DESCRIPTION OF THE TASK ▸
Pull every line containing the word "predicted" out of the material below.

BEGIN

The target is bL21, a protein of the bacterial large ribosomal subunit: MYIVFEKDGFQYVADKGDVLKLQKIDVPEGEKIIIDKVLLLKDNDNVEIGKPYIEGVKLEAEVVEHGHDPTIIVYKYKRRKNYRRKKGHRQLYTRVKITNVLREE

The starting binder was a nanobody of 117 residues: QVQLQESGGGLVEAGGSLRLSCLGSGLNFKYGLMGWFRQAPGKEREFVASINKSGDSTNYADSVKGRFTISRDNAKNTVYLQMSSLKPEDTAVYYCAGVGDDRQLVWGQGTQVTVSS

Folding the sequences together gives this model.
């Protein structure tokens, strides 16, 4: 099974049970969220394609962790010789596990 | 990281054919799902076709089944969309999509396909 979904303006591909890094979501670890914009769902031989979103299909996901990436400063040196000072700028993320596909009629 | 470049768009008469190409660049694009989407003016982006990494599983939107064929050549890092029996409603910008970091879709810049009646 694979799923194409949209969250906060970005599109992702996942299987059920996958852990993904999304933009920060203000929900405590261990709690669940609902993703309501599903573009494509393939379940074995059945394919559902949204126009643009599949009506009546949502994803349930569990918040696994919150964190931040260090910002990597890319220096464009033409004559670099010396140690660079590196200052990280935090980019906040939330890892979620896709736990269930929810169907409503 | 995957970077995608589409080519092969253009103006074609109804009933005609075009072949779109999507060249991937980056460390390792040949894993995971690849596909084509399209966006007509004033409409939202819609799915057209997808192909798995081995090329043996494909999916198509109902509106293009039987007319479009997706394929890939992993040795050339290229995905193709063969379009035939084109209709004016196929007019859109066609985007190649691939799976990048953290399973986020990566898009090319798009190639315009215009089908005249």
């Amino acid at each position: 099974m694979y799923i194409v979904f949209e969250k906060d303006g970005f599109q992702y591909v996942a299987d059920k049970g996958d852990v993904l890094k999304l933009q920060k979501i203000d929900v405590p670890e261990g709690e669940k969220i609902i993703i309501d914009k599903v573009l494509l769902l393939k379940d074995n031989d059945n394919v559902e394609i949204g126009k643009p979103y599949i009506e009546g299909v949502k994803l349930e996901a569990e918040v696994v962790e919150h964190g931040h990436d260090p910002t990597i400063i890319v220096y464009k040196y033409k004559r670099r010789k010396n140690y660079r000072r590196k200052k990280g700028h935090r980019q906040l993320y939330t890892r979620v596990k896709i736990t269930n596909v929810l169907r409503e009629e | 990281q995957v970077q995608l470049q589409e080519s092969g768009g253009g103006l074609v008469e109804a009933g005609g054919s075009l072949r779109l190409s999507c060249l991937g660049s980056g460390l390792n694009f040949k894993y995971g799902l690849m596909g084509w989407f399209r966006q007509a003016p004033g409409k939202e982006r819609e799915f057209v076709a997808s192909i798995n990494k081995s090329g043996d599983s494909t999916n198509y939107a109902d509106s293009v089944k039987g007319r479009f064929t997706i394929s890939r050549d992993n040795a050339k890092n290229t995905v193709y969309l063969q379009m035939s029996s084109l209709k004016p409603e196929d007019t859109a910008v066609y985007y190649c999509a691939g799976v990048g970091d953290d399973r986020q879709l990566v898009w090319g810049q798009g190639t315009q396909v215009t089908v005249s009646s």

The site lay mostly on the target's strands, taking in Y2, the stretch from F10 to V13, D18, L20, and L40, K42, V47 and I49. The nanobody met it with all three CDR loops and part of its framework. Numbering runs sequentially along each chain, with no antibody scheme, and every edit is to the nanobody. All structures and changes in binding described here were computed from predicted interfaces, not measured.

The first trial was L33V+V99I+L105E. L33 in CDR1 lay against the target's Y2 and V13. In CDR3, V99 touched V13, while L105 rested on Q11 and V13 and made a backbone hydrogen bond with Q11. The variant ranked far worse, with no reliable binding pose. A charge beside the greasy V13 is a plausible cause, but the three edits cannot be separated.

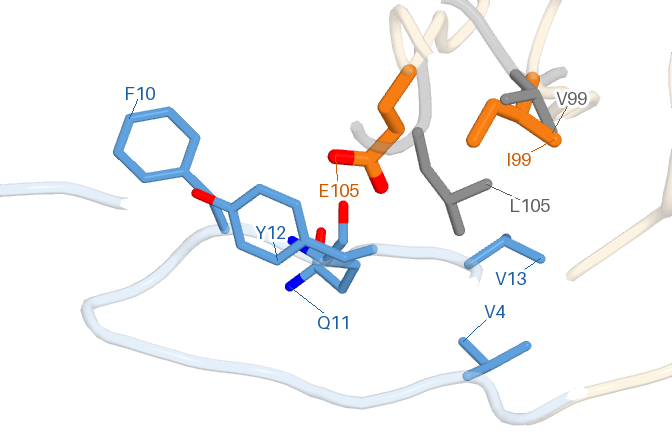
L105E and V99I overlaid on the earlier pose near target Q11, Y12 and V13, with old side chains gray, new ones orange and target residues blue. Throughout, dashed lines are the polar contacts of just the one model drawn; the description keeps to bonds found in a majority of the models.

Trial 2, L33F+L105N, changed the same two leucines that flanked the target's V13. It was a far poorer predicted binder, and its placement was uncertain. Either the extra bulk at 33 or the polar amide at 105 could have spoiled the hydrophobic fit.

END

EXERCISE SOLUTION ▸
The site lay mostly on the target's strands, taking in Y2, the stretch from F10 to V13, D18, L20, and L40, K42, V47 and I49. The nanobody met it with all three CDR loops and part of its framework. Numbering runs sequentially along each chain, with no antibody scheme, and every edit is to the nanobody. All structures and changes in binding described here were computed from predicted interfaces, not measured.
Trial 2, L33F+L105N, changed the same two leucines that flanked the target's V13. It was a far poorer predicted binder, and its placement was uncertain. Either the extra bulk at 33 or the polar amide at 105 could have spoiled the hydrophobic fit.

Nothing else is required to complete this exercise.